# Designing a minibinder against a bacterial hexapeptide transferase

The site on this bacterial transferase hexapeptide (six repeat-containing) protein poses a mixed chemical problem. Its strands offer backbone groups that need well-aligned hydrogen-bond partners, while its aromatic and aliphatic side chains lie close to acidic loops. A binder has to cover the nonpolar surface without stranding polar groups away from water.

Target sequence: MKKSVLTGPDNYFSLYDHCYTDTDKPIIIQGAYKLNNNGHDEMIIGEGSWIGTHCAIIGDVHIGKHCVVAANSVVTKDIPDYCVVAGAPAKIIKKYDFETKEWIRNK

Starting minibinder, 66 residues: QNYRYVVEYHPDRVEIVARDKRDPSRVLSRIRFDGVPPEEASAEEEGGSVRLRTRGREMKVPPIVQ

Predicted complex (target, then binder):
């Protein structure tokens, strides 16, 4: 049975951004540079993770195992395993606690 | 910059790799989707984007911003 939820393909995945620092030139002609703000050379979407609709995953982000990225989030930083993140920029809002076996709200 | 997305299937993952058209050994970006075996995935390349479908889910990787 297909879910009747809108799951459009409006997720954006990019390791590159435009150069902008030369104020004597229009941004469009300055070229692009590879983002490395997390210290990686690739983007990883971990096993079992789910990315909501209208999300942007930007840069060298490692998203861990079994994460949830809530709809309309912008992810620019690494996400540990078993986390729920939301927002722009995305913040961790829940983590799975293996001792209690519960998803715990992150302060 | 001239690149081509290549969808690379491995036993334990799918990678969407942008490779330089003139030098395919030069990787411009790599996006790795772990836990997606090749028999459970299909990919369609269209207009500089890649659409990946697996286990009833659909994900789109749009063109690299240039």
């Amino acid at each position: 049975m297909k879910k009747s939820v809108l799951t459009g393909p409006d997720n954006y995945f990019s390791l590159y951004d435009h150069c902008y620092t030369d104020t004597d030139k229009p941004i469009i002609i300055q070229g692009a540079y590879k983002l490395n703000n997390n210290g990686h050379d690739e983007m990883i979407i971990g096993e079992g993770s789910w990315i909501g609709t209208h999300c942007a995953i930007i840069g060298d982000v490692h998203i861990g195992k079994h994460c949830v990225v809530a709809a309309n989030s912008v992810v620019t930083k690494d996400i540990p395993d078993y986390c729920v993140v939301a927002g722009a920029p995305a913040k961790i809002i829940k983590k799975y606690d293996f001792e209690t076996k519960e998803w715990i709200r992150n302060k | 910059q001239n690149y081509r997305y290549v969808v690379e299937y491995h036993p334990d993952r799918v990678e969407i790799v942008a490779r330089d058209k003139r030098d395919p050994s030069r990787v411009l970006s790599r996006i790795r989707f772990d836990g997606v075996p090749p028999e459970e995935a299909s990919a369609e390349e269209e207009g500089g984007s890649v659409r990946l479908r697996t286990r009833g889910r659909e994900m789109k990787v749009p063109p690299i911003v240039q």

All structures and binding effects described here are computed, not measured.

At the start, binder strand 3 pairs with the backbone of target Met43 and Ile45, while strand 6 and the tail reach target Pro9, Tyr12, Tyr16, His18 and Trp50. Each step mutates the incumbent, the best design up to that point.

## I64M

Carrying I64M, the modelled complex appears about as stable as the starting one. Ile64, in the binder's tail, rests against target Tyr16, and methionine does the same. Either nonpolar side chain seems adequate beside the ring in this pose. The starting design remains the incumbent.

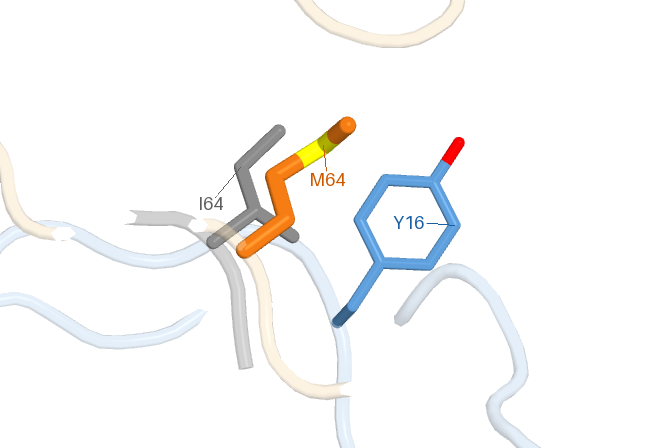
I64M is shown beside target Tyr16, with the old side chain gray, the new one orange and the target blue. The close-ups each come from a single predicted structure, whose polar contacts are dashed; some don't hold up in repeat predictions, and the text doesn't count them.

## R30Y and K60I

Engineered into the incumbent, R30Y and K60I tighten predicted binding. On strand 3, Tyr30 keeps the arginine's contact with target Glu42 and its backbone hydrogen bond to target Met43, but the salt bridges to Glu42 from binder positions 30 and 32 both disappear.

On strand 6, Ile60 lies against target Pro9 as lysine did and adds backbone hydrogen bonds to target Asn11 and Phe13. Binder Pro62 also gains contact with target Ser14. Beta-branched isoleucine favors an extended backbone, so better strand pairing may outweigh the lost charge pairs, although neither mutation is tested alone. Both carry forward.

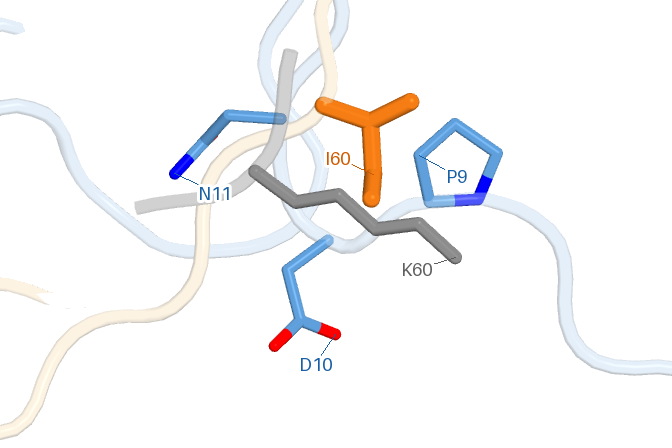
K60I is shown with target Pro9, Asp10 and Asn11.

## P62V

----------

* What needs to be done *
Using the listing above, copy exactly the line that contains "Predicted complex (target, then", the line that contains "structure tokens, strides", and each line that falls between them.

* Exercise response *
Predicted complex (target, then binder):
């Protein structure tokens, strides 16, 4: 049975951004540079993770195992395993606690 | 910059790799989707984007911003 939820393909995945620092030139002609703000050379979407609709995953982000990225989030930083993140920029809002076996709200 | 997305299937993952058209050994970006075996995935390349479908889910990787 297909879910009747809108799951459009409006997720954006990019390791590159435009150069902008030369104020004597229009941004469009300055070229692009590879983002490395997390210290990686690739983007990883971990096993079992789910990315909501209208999300942007930007840069060298490692998203861990079994994460949830809530709809309309912008992810620019690494996400540990078993986390729920939301927002722009995305913040961790829940983590799975293996001792209690519960998803715990992150302060 | 001239690149081509290549969808690379491995036993334990799918990678969407942008490779330089003139030098395919030069990787411009790599996006790795772990836990997606090749028999459970299909990919369609269209207009500089890649659409990946697996286990009833659909994900789109749009063109690299240039």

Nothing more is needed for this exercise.